This is the fourth in a series of posts covering object storage requirements. Other posts in this series can be found at Object Storage Capabilities Series.
Object stores are seen as the repository for large volumes of data, much of which can be inactive. As a result, performance is probably not top of the list of requirements. However, rather than being a store for data we may never use again, object stores are increasingly being used as active archives, for CDN solutions or targets for content that may previously have been stored on a file server. This means that storage performance is actually an important function of an object storage platform.
As noted in previous posts, objects are generally read and written to in their entirety, rather than in part. An object store request will return the entire object, unless the access method allows partial access. As a result, the latency and throughput definitions we see applied to block-storage solutions are defined slightly differently.

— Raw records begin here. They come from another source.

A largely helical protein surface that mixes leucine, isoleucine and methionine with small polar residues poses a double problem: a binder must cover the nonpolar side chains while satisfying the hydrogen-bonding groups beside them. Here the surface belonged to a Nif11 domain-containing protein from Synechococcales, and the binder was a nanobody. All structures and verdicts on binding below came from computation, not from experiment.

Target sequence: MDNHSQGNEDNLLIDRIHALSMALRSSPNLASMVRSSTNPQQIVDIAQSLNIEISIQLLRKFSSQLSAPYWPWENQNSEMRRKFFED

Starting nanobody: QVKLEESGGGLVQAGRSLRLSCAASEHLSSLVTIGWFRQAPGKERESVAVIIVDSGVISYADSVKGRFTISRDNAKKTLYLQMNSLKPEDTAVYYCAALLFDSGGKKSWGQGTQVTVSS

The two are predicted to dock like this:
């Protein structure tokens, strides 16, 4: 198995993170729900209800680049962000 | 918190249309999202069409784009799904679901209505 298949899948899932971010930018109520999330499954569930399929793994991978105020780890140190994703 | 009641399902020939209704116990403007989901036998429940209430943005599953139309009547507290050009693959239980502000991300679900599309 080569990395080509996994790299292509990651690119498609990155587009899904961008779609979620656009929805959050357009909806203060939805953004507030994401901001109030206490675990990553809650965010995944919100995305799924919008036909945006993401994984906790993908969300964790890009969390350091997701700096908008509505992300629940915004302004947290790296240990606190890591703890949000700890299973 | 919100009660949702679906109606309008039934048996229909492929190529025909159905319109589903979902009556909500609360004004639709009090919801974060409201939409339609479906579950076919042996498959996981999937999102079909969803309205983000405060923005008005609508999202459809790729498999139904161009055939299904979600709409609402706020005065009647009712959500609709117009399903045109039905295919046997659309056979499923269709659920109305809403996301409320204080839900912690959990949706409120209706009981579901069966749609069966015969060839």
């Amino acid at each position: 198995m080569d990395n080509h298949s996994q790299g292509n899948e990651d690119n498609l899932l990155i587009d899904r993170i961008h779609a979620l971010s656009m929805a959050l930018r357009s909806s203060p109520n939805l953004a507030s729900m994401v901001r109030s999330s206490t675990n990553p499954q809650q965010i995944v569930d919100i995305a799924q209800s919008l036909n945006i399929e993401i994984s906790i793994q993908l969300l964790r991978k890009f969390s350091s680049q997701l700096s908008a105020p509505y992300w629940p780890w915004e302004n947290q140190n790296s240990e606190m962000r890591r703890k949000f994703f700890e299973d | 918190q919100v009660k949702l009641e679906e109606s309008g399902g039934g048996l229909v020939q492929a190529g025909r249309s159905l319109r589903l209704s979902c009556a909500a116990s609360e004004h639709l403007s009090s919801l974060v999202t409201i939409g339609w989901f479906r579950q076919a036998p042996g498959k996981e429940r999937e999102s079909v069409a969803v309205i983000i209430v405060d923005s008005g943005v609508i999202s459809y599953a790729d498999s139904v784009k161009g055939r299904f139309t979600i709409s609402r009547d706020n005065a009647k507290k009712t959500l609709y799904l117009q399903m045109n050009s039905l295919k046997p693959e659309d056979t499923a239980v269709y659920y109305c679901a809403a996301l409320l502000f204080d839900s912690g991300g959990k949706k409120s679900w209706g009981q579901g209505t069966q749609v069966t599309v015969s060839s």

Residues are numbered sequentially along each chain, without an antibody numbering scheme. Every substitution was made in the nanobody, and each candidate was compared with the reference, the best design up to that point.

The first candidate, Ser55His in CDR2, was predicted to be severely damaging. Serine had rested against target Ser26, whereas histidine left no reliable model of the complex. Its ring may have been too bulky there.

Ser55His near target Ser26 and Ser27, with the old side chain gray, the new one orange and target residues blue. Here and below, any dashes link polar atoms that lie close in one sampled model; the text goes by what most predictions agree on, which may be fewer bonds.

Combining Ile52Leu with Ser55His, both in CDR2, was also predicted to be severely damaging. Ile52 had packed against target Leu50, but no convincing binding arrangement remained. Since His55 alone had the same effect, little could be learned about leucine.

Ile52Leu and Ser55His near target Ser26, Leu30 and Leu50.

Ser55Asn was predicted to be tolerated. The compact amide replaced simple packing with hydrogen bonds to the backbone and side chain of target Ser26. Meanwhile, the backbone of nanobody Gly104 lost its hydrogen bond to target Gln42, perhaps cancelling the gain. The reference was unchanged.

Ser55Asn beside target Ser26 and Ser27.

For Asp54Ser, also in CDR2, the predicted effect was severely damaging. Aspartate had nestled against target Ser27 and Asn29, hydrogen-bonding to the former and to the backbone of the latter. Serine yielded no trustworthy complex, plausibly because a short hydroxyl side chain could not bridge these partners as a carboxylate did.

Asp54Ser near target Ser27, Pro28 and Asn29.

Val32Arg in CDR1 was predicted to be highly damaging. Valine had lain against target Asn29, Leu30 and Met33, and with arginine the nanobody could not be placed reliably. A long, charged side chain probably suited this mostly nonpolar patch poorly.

- Time to First Byte – this describes the time taken to retrieve the first byte of data from an object. In effect, it is a measure of the time taken to start accessing the object itself and in some ways like traditional storage latency. Typical values are measured in milliseconds.
- Throughput – this is, as we would expect, a measure of the bandwidth of an object store. Here we can break down the definition into the performance of a single stream request and the overall throughput of the system. This leads to the next metric.

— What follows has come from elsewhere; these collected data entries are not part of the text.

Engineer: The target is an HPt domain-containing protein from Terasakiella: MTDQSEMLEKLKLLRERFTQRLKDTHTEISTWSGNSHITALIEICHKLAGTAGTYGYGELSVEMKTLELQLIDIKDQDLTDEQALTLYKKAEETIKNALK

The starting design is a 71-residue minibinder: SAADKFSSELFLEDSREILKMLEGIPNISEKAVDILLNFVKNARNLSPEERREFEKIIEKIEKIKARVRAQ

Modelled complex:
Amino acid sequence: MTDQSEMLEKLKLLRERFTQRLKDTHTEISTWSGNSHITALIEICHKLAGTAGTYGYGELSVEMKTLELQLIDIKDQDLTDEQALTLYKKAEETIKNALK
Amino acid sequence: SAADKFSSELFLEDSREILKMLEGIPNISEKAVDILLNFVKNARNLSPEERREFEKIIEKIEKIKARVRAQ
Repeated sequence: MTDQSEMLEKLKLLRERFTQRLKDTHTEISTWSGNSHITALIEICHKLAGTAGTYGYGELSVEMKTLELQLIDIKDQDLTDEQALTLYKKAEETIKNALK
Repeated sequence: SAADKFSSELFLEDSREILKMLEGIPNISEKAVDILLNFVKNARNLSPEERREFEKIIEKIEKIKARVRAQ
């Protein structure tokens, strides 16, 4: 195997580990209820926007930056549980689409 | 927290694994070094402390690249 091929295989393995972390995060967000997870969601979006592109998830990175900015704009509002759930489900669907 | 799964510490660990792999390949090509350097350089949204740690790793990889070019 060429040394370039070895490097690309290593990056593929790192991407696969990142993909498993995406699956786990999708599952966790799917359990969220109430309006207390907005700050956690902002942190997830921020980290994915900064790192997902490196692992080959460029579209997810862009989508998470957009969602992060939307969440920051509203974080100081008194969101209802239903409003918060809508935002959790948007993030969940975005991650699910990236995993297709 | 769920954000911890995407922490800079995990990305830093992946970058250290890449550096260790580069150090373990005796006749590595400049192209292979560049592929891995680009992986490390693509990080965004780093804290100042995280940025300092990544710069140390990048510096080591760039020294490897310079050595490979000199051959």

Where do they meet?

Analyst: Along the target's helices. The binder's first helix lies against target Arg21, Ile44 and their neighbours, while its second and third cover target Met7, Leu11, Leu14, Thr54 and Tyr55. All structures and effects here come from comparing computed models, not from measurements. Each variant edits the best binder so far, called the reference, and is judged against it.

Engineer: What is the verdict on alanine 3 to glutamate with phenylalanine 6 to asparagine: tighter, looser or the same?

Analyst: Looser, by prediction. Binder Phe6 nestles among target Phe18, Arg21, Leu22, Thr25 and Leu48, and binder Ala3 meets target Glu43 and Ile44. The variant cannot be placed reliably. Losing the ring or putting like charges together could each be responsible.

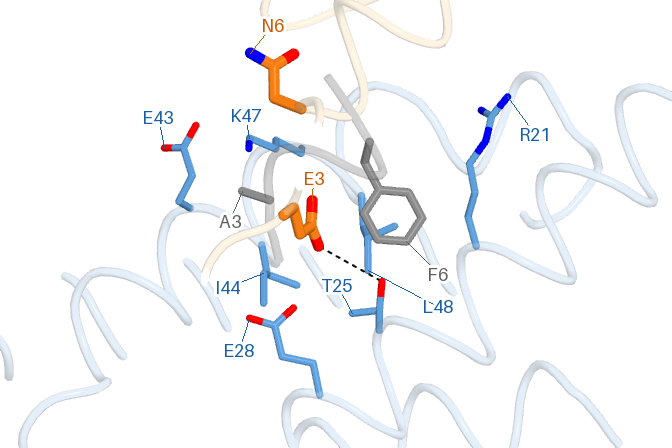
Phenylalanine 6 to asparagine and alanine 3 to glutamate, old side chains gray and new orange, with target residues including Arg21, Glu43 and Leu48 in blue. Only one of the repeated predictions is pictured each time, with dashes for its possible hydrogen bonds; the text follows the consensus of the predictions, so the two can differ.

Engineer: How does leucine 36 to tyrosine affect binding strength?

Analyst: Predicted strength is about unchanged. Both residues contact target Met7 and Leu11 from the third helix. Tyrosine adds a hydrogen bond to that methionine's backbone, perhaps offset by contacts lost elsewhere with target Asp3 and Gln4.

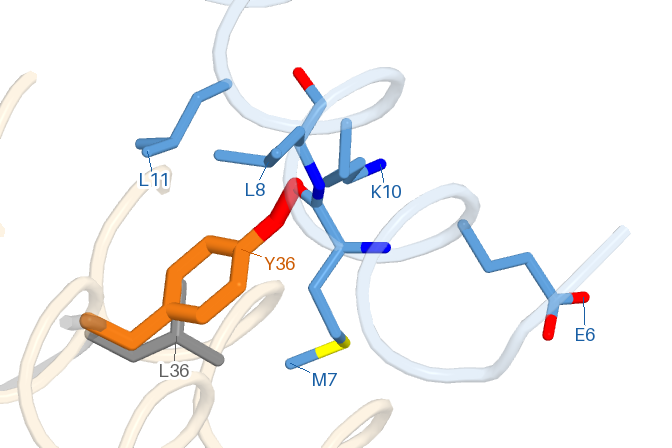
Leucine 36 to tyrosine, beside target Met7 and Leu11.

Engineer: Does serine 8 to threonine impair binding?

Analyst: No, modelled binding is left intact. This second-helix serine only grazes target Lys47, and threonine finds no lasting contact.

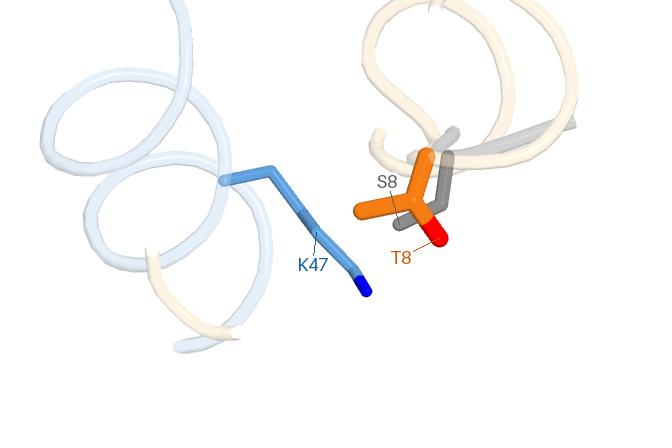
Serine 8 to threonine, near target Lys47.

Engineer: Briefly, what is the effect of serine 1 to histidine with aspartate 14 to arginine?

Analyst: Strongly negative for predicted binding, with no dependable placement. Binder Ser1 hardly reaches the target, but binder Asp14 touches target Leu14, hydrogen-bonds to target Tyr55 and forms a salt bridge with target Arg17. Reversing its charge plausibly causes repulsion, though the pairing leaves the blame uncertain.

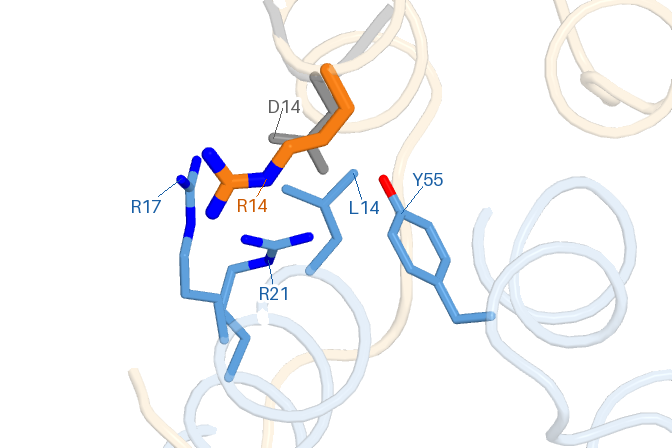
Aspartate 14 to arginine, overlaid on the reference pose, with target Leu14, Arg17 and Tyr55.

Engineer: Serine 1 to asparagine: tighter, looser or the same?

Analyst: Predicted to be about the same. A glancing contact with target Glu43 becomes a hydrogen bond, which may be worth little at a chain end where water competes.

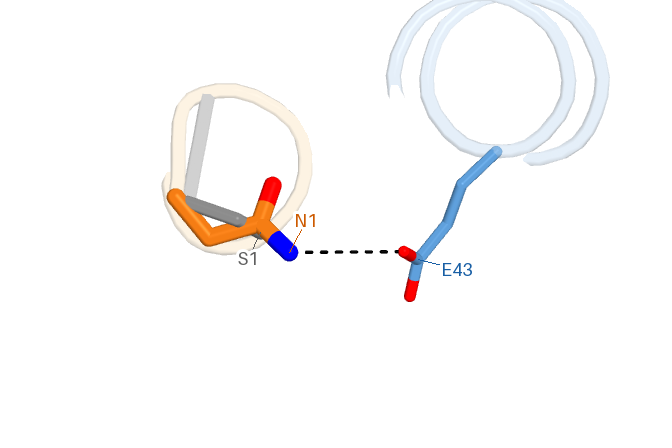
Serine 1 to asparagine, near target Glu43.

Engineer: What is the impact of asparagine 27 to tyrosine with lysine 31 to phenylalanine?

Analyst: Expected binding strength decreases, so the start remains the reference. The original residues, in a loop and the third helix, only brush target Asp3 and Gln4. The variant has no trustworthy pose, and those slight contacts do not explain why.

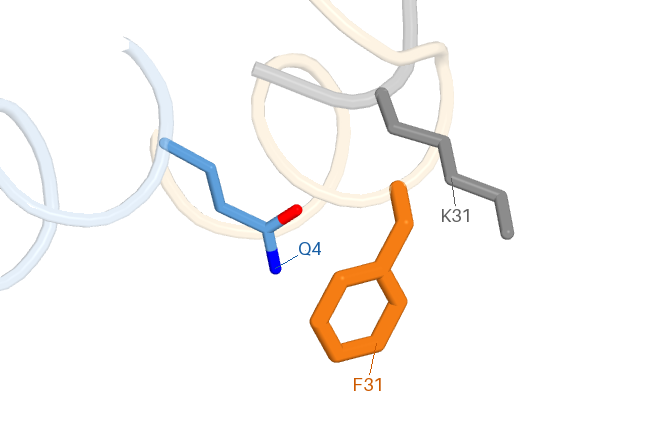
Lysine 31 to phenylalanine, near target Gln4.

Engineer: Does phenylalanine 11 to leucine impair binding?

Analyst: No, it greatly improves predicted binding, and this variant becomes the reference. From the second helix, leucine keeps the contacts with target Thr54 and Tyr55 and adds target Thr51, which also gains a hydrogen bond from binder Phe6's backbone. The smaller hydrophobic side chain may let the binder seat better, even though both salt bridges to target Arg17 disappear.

- Concurrency – perhaps not thought of as a typical performance metric, concurrency is important in object stores as it allows us to see the overall capability of the system. We can define concurrency simply as the number of concurrent streams an object store can serve at any one time.
Looking at the definitions, it’s clear to see that reducing the time taken to access an object is important. From the first byte onwards, the challenge is streaming the data fast enough. At this point, latency of individual I/O is less relevant compared to traditional storage. This is because the client requesting the data doesn’t need to process each block before requesting the next. It simply has to process the entire data set.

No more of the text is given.